One hundred percent of participants indicated that their company's alliances strategy directly was intertwined with their company's overall growth strategy.
* Customer demand is a key force driving the formation of alliances. Nearly all interviewees clearly stated that customer demand and expectations had a direct impact on their company's overall partnering activities.
* Sales forces are becoming more open to and adept at working within alliances. Most survey participants said their direct sales teams were becoming more willing to interact with partners than before. Whereas initially the interaction between partners may have been somewhat reluctant or not entirely understood, there is a growing comfort level of alliances as a crucial element in a multi-channel strategy. But the reasons for acceptance may go beyond a pro-active strategic decision, and more by a reaction to the market. Salespeople are learning that customers do not necessarily want a one-stop shop; they want solutions that only can be formed through collaboration and partnering.
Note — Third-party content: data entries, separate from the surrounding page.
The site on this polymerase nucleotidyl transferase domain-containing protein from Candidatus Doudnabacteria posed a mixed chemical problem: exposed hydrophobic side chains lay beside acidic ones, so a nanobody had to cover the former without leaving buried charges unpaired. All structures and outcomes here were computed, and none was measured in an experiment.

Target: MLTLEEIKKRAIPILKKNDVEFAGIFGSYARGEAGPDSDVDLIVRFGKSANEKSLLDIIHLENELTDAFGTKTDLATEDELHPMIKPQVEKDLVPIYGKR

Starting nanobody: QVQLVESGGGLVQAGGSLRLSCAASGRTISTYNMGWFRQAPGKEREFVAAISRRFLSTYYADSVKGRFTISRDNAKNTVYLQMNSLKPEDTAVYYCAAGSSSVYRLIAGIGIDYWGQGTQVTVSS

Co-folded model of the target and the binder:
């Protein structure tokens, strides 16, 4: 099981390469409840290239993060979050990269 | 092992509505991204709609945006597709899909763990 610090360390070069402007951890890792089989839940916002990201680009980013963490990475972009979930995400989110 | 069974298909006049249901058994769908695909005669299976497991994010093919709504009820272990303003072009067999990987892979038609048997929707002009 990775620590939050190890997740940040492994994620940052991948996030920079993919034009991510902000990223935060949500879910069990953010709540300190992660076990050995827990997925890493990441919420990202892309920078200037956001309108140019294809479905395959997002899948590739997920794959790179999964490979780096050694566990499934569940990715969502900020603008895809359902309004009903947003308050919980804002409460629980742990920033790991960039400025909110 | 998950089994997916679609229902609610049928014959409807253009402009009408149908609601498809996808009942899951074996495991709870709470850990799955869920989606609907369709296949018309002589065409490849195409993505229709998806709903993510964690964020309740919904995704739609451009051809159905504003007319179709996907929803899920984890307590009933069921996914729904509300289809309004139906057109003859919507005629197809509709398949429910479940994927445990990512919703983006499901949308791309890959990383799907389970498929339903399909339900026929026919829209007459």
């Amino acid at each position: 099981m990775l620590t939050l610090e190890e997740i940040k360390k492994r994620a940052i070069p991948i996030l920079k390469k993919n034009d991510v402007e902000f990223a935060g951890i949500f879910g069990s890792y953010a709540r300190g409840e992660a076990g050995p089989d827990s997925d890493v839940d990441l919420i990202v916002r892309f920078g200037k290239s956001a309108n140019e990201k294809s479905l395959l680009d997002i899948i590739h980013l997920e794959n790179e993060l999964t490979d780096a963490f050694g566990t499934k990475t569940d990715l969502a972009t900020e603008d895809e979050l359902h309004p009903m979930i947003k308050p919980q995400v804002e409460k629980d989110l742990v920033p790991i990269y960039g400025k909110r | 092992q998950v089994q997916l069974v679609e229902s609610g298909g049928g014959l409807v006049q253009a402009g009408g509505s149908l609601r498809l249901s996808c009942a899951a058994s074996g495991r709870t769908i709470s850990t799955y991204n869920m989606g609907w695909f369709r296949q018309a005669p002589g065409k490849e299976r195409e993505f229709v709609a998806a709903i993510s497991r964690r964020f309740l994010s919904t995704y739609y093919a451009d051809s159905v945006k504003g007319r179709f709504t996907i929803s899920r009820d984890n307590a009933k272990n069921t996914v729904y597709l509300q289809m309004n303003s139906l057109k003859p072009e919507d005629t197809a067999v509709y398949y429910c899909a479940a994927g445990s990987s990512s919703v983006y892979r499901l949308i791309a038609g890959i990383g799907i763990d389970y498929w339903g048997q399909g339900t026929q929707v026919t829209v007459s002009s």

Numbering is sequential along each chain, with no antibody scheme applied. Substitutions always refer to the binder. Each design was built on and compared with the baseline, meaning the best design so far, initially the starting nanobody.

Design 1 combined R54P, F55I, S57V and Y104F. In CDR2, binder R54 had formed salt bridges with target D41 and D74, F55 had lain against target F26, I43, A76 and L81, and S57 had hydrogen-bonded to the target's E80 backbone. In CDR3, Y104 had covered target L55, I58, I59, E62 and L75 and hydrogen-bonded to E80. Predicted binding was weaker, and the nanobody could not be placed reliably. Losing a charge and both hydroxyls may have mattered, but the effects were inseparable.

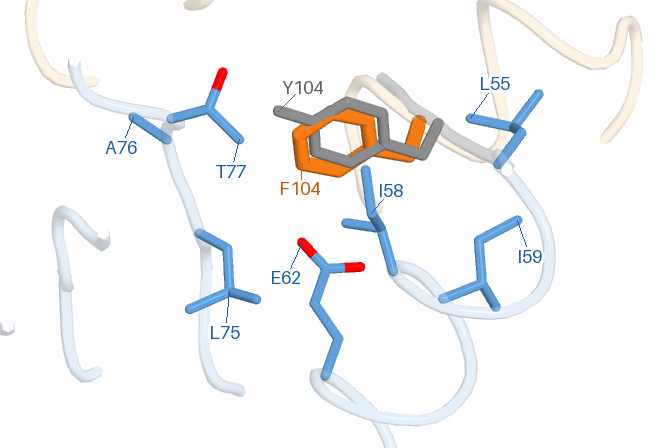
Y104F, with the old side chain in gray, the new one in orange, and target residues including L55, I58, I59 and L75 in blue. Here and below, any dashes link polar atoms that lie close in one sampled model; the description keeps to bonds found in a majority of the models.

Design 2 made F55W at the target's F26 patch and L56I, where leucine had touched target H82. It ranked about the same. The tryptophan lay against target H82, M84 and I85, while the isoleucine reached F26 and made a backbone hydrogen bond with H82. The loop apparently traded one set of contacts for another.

As a result, salespeople who once controlled the sales process through internal teams are growing comfortable with relinquishing control and accepting the mutual dependency of the external team. This is a fundamental change, and an important one--the Gartner Group said those companies that do not effectively partner may be facing extinction by as early as 2003.
* Company revenue that are the direct result of alliances are skyrocketing. Among our respondents, the portion of total company revenue derived from partners ranged from "more than half" to 100 percent (depending on the type of company and the products or services they offered).
* Alliances have been given a higher profile and more urgent priority on the corporate strategic agenda. Alliance organizations typically now report to the president, CEO or chairman, as opposed to being treated as a sub-section of sales, marketing or operations.
* On a global front, the United States is further along in leveraging alliances than other parts of the world. Part of this is due to the US' lead in e-commerce environments. But in addition, there is cultural and political resistance in many areas by organizations that are reluctant to leave the one-stop shop mentality of vertical integration.
A New Kind Of Alliance
The most pertinent finding of our research--indeed, the true gist behind this paper --is the fact that the new alliances being formed do not resemble the alliances of the past. There are new expectations, new intents and a new set of rules that define them. They are strategic in nature. For more and more companies, their capabilities and business models are based on a very sophisticated network of alliances called 'ecosystems.'
Clearly, alliances that are built solely on volume discounts and that are arranged only between non-competing organizations, still will succeed. But they no longer are enough. To succeed in the e-marketspace, a more complex and meaningful kind of alliance is necessary--one that begins to resemble more of a true partnership rather than a mere vendor agreement. And these new partnerships--or e-alliances--will be crucial to companies that hope to succeed in the marketplace of tomorrow.
But what exactly are these ePartnerships? How do they function? More importantly, what does it take to put a successful one together? Is there a right way to ePartner with someone?
As a result of this research, we've identified eight best practices necessary for successfully forming and leveraging ePartnerships.
* Design it in.
* Pick a few, and do it fast.
* Change your metrics for success.
* Make it easy.
* Flawless execution.
* Act like a start-up.
* Be loud and clever.
* Keep it centered on the customer.
These rules are based firmly on a variety of change drivers that have surfaced from our research. Together, they form the foundation of building the successful alliances that are needed for staking out an organization's territory in the e-marketspace of tomorrow.